#### What to work on:
Scan the entries below. Report each line where the string "bulk" occurs.

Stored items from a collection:
"""
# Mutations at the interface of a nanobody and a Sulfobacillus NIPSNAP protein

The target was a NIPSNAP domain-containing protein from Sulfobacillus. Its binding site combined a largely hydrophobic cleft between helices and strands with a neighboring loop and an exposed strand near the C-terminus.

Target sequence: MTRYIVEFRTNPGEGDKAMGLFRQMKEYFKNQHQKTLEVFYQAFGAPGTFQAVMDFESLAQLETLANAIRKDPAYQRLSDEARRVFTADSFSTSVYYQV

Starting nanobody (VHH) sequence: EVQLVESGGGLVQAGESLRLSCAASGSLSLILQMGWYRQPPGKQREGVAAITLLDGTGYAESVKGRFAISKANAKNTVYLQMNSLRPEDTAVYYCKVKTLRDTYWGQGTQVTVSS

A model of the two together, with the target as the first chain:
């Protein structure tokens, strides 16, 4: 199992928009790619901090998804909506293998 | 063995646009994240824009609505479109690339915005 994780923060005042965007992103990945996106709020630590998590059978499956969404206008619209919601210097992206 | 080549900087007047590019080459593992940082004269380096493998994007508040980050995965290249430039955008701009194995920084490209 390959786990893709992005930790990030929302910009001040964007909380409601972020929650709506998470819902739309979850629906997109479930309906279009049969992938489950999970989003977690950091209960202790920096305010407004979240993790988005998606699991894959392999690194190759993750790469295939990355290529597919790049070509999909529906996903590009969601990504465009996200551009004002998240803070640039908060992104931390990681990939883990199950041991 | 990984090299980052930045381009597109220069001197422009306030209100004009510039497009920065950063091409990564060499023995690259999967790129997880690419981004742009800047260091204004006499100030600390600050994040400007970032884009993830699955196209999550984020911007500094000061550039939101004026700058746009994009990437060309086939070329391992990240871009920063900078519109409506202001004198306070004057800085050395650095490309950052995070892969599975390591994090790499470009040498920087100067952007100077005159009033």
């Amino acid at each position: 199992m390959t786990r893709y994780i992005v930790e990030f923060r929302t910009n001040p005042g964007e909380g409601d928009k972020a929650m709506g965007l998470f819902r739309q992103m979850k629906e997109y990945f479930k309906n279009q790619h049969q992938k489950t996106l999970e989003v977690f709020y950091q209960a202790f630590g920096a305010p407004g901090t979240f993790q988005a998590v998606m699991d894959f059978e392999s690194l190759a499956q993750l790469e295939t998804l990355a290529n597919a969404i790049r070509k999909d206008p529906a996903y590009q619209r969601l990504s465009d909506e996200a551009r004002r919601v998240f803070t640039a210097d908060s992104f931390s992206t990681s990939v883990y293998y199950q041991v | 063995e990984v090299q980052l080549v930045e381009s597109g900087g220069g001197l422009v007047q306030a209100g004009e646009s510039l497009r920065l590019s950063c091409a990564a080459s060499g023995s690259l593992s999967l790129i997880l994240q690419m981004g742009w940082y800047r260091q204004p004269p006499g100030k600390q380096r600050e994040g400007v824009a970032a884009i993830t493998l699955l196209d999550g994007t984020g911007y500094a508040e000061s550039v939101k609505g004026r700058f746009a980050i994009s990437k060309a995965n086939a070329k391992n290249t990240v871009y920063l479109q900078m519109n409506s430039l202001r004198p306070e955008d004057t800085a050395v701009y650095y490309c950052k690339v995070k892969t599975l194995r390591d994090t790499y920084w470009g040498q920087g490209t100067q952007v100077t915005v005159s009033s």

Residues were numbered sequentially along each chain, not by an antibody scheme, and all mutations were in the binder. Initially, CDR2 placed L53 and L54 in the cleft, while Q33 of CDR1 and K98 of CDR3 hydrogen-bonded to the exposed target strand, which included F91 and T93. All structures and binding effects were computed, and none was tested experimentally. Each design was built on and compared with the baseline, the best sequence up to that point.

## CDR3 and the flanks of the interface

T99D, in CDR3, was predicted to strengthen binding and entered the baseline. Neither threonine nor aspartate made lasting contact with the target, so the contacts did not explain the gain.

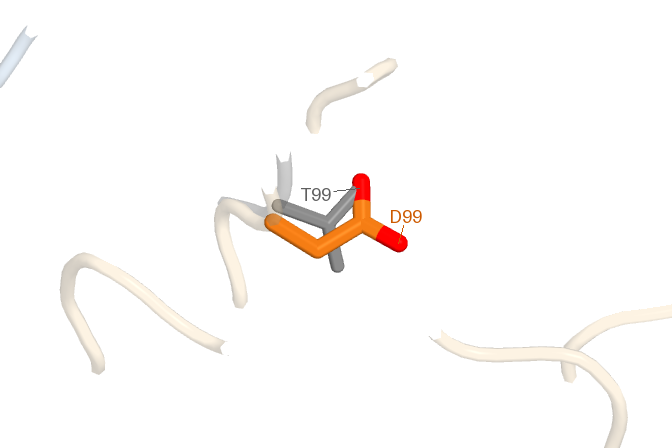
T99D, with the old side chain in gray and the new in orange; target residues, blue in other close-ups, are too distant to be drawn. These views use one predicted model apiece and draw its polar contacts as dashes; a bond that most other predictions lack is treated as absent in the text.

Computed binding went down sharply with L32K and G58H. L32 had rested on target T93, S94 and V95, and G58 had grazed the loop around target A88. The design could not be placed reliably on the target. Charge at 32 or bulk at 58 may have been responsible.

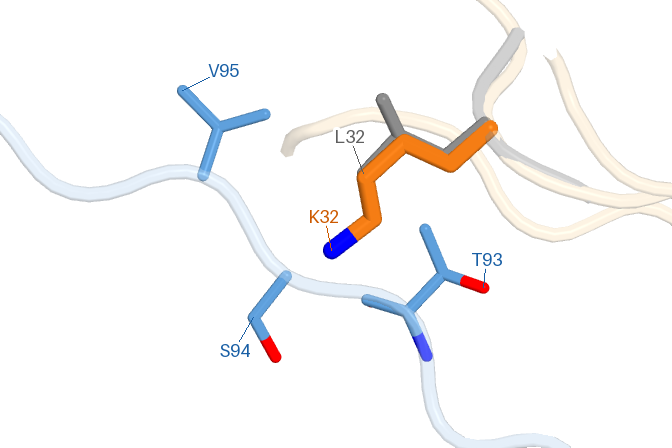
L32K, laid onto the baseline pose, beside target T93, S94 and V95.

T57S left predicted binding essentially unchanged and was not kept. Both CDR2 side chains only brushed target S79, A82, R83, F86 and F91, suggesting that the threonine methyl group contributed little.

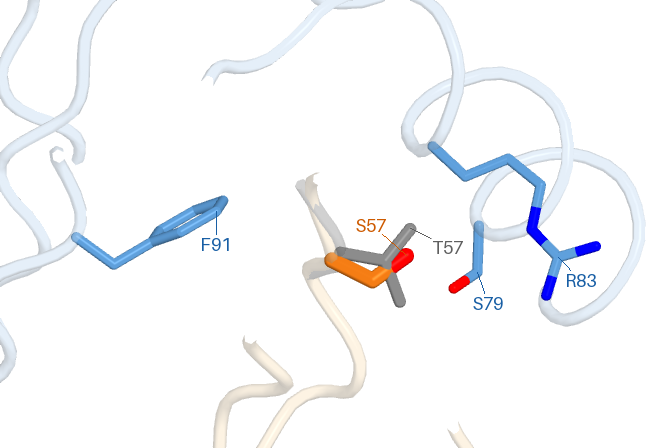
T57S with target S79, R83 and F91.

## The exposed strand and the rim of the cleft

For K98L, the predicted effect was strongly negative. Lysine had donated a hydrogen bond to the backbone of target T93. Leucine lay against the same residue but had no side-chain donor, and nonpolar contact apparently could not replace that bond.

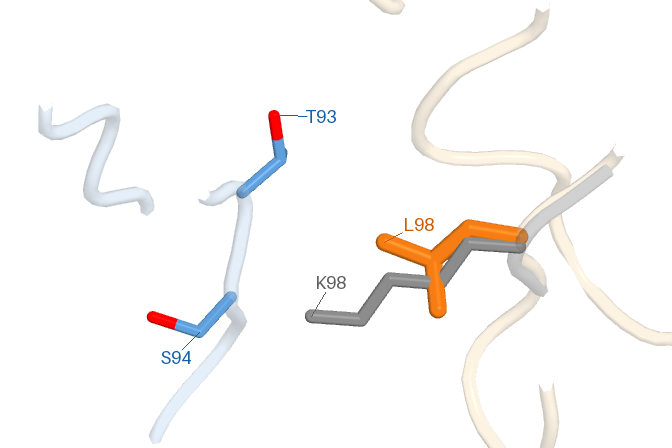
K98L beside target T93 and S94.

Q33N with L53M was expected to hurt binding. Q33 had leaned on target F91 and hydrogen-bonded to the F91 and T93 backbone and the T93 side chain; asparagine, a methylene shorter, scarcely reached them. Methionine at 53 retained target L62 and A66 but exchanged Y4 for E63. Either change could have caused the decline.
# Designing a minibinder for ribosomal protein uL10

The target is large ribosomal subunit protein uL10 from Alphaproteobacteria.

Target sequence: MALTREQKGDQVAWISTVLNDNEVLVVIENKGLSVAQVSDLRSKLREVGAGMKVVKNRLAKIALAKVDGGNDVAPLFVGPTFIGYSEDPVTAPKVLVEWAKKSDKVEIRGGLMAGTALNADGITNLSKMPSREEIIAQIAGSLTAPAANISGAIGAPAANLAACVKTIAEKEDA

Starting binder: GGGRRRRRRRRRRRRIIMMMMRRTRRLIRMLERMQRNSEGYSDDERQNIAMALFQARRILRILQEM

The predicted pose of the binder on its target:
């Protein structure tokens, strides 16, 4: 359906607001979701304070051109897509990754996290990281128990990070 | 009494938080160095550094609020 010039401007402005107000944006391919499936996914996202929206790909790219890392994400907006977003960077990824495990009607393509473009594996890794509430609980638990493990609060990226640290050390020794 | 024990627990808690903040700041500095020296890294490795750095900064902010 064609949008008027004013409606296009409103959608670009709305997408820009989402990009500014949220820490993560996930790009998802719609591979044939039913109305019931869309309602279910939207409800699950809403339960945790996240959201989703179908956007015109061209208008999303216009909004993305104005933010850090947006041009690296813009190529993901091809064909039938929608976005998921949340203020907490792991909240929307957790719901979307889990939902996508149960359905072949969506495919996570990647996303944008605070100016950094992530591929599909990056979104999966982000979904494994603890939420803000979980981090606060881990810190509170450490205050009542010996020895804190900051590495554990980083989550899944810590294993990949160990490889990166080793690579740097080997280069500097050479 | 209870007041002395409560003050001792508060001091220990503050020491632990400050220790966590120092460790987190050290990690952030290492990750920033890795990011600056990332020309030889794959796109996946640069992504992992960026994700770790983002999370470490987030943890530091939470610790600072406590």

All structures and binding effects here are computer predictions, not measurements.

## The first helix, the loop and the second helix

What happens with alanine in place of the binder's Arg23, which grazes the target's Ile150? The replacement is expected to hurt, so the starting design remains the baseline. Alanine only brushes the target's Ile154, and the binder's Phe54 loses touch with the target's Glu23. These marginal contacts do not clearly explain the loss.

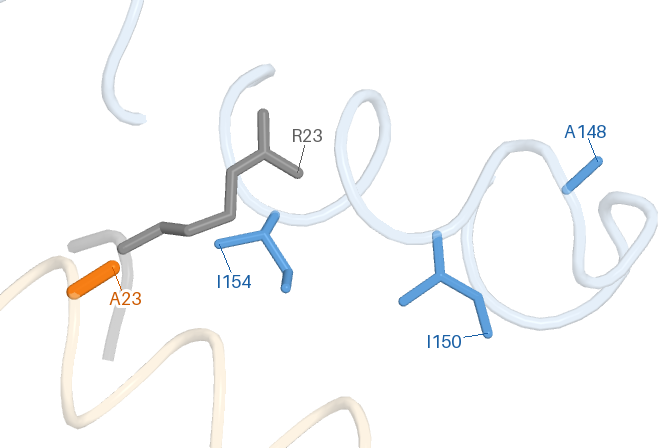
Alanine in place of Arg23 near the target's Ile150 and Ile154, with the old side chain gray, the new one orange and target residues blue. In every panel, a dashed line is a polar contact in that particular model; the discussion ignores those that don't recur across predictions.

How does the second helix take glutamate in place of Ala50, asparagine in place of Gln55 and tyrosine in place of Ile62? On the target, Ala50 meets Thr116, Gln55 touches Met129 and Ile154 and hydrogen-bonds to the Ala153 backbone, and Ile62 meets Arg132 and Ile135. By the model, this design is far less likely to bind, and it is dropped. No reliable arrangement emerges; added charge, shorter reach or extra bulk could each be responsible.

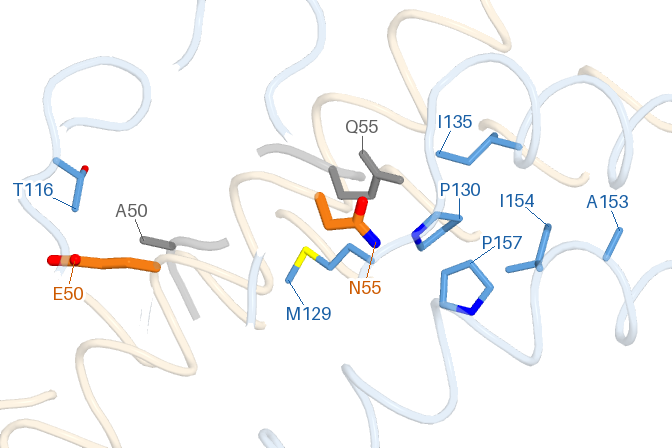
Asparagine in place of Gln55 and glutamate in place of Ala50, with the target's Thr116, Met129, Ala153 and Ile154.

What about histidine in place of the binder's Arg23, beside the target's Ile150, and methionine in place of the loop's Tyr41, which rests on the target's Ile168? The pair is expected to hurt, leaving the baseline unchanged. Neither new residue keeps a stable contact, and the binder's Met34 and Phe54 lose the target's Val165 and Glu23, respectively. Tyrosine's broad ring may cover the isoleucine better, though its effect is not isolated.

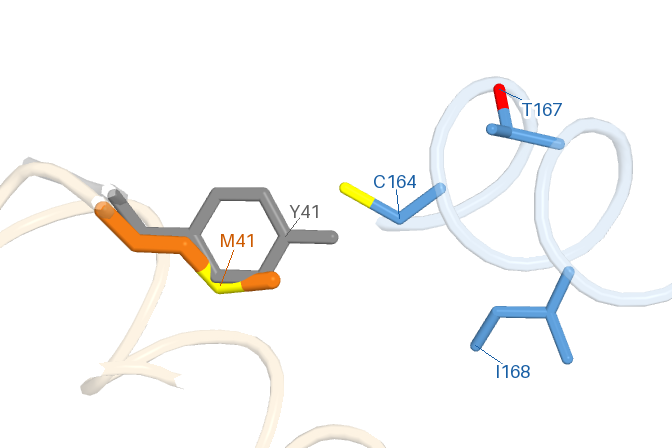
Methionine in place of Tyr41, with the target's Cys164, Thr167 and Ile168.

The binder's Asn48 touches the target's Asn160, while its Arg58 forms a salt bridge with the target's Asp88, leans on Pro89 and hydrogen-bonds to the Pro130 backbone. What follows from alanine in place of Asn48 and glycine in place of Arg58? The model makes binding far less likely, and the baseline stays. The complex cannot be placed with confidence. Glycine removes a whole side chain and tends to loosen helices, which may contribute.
"""
#### Output for this exercise:
Computed binding went down sharply with L32K and G58H. L32 had rested on target T93, S94 and V95, and G58 had grazed the loop around target A88. The design could not be placed reliably on the target. Charge at 32 or bulk at 58 may have been responsible.
How does the second helix take glutamate in place of Ala50, asparagine in place of Gln55 and tyrosine in place of Ile62? On the target, Ala50 meets Thr116, Gln55 touches Met129 and Ile154 and hydrogen-bonds to the Ala153 backbone, and Ile62 meets Arg132 and Ile135. By the model, this design is far less likely to bind, and it is dropped. No reliable arrangement emerges; added charge, shorter reach or extra bulk could each be responsible.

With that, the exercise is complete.